In all, lava hitting the ocean created nearly 1 square mile (2.6 square kilometers) of new land, including a new black sand beach.
The Bishops split their time between the Big Island and Harmony, Minnesota, where they own a business that gives tours of scenic cave.
They were in Minnesota when the eruption began, so they watched news reports and aerial video as lava blasted from the ground near their home. A friend called one day to tell them the lava was headed directly toward their house.
The red-hot fluid oozed onto their property and stopped about 20 feet (6 meters) from the home. Theirs is now the last house on the street.

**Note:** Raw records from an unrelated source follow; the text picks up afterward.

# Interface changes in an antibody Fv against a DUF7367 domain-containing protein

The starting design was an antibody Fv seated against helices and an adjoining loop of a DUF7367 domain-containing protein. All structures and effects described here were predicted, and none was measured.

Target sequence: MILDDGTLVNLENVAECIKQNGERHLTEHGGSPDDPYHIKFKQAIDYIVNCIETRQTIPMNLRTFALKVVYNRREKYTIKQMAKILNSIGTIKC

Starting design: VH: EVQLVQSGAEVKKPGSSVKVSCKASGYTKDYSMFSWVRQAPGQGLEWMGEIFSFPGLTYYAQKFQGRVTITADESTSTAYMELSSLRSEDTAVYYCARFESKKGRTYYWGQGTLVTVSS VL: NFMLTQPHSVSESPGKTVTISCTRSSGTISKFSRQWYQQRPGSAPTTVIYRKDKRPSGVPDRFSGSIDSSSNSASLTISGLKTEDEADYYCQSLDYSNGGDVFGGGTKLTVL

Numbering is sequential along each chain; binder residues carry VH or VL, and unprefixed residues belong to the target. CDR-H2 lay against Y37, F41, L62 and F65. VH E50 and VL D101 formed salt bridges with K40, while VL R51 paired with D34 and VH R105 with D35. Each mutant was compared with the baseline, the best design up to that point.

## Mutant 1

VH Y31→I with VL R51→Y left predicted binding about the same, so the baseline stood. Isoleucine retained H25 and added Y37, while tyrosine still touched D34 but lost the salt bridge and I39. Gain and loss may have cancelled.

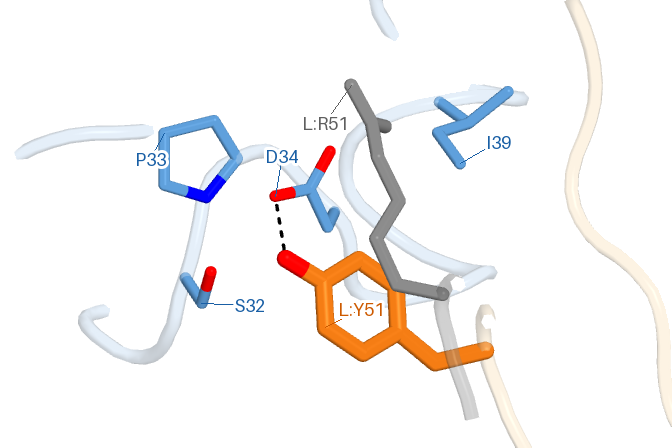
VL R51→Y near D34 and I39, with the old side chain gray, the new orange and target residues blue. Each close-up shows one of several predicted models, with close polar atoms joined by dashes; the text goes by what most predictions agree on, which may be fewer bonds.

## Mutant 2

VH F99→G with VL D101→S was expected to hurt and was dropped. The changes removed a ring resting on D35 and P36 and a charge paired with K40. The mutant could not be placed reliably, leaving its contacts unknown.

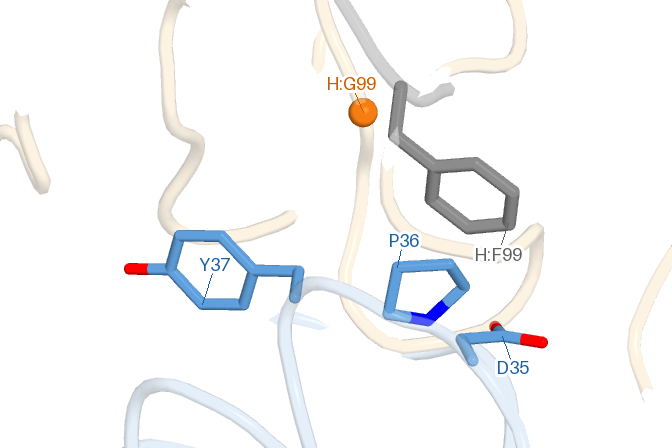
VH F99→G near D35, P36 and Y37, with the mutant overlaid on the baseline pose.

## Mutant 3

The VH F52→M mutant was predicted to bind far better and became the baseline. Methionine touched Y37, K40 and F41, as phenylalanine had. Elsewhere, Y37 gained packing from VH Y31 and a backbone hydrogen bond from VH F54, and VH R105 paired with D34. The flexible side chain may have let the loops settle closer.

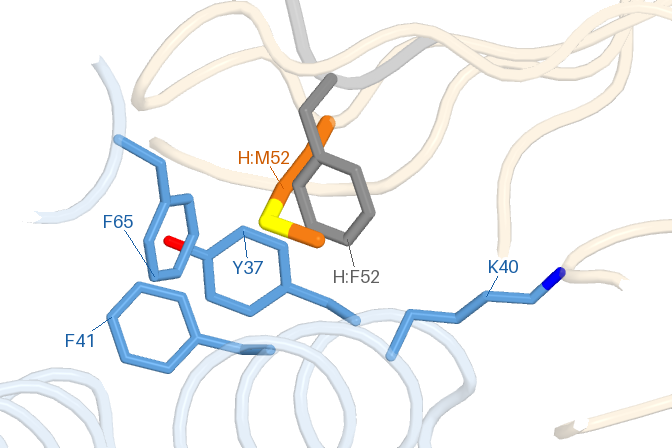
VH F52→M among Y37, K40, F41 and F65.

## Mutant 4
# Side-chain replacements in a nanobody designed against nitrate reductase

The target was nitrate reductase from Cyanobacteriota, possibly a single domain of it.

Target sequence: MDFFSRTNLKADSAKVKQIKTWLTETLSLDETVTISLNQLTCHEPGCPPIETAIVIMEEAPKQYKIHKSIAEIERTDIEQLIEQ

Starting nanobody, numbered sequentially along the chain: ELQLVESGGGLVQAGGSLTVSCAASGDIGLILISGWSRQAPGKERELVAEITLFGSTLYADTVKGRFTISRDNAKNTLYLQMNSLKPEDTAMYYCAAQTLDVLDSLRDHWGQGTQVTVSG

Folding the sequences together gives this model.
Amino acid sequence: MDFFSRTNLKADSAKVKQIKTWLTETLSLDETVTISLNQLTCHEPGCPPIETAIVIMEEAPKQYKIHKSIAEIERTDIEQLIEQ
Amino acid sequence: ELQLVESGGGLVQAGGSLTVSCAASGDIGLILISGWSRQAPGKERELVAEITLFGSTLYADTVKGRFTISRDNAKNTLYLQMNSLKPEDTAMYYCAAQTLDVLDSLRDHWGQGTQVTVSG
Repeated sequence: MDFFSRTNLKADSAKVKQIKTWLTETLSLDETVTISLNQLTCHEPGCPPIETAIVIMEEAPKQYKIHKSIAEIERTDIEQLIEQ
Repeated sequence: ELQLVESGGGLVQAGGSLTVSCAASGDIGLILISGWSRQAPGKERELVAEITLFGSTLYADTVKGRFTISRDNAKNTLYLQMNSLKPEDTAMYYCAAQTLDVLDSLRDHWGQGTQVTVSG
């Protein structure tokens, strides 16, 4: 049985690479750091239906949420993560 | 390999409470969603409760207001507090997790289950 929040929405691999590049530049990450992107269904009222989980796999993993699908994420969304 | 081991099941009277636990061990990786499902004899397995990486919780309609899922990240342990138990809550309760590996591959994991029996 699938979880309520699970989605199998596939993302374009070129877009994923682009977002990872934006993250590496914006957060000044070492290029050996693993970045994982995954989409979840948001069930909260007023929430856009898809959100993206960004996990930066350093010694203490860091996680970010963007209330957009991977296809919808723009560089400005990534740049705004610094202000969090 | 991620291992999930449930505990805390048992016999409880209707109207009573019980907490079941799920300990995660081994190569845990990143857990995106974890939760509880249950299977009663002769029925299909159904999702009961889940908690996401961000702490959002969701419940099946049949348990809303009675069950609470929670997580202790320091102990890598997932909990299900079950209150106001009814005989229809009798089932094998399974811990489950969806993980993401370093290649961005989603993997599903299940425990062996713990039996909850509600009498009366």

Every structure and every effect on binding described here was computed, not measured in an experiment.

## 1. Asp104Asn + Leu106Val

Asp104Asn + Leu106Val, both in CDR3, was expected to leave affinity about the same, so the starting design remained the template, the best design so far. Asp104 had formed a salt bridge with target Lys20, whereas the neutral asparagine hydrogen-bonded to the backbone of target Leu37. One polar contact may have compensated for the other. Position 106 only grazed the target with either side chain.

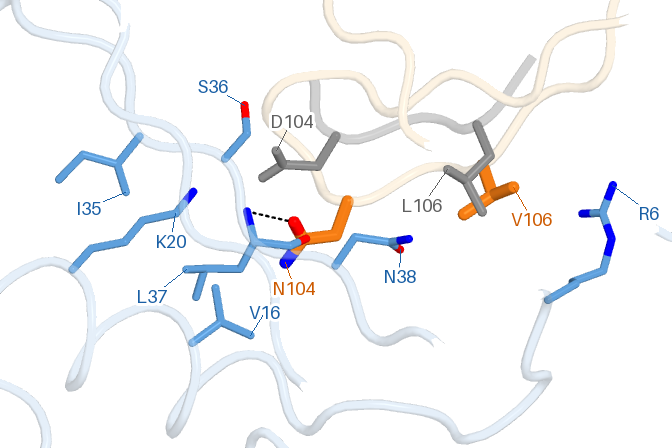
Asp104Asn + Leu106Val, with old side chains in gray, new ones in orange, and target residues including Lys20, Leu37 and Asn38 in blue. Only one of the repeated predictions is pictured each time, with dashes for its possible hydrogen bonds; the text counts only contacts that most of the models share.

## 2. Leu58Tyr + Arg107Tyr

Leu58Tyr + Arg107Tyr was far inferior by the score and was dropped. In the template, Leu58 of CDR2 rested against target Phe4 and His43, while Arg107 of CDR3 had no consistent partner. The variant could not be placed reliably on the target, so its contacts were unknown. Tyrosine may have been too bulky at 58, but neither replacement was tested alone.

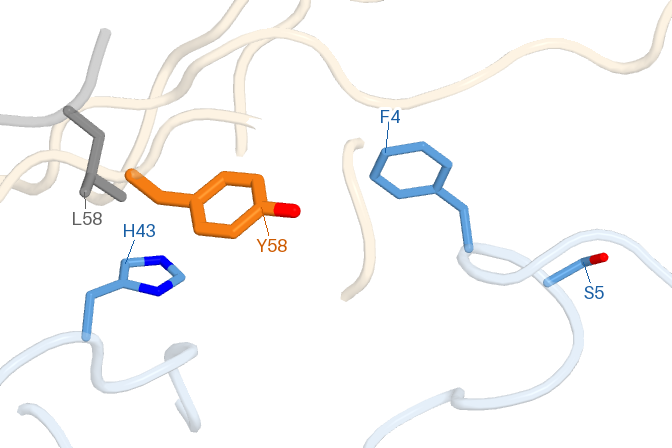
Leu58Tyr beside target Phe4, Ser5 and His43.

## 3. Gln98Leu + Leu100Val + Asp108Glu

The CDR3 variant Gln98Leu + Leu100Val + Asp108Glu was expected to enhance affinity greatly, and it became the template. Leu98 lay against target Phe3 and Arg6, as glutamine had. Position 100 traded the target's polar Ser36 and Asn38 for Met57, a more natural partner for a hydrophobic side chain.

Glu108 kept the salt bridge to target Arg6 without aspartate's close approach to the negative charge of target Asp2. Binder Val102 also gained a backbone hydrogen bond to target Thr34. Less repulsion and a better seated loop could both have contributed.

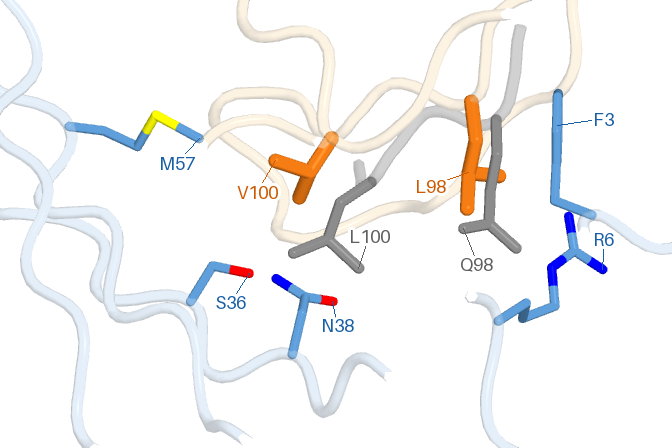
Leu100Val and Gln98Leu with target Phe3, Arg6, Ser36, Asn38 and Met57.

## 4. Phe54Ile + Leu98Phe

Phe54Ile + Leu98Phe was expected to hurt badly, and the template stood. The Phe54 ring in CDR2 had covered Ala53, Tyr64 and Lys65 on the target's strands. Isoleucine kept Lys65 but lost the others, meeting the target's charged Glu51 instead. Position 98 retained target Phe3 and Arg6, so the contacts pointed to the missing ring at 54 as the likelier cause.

"We just feel really fortunate that our home wasn't taken," Mark Bishop said. "All of our neighbors to the north of us are all gone for like a mile-and-a-half wide."
Debris from the nearby eruption infiltrated the Bishops' home and caused extensive damage, but the couple has begun to replace furniture and appliances and recently moved back in.
"Our plans are to stay here, keep working on the home and do the repairs as necessary, and just try to get back on to a normal life again," Mark Bishop said.
Mark Figley bought his four-bedroom Leilani Estates home in 2016. A retired engineer who moved to Hawaii from Alaska, he envisioned spending his golden years working in his woodshop and fixing up old cars.
Now, he said, the large craftsman-style home with vaulted ceilings and meticulously designed details is a complete loss -- even though it was spared when the lava stopped in the front yard.
Gases and debris from a string of eruptions across the street did extensive damage to his home. But that's not the reason he had to buy a new house while continuing to pay the $500,000 mortgage on his now-empty dream home.
"The main reason I can't live here is because of air quality," he said.
The prevailing winds bring the volcanic gases toward his Leilani Estates house, which sits in a small valley where the fumes accumulate and build up in his home.
"If I'm in there for 15 minutes, I will have a bad headache," Figley said. "It's not a livable circumstance for me."
So, for now, the home on the edge of a lava flow remains vacant as Figley settles into his new Big Island home, a little farther from Kilauea volcano.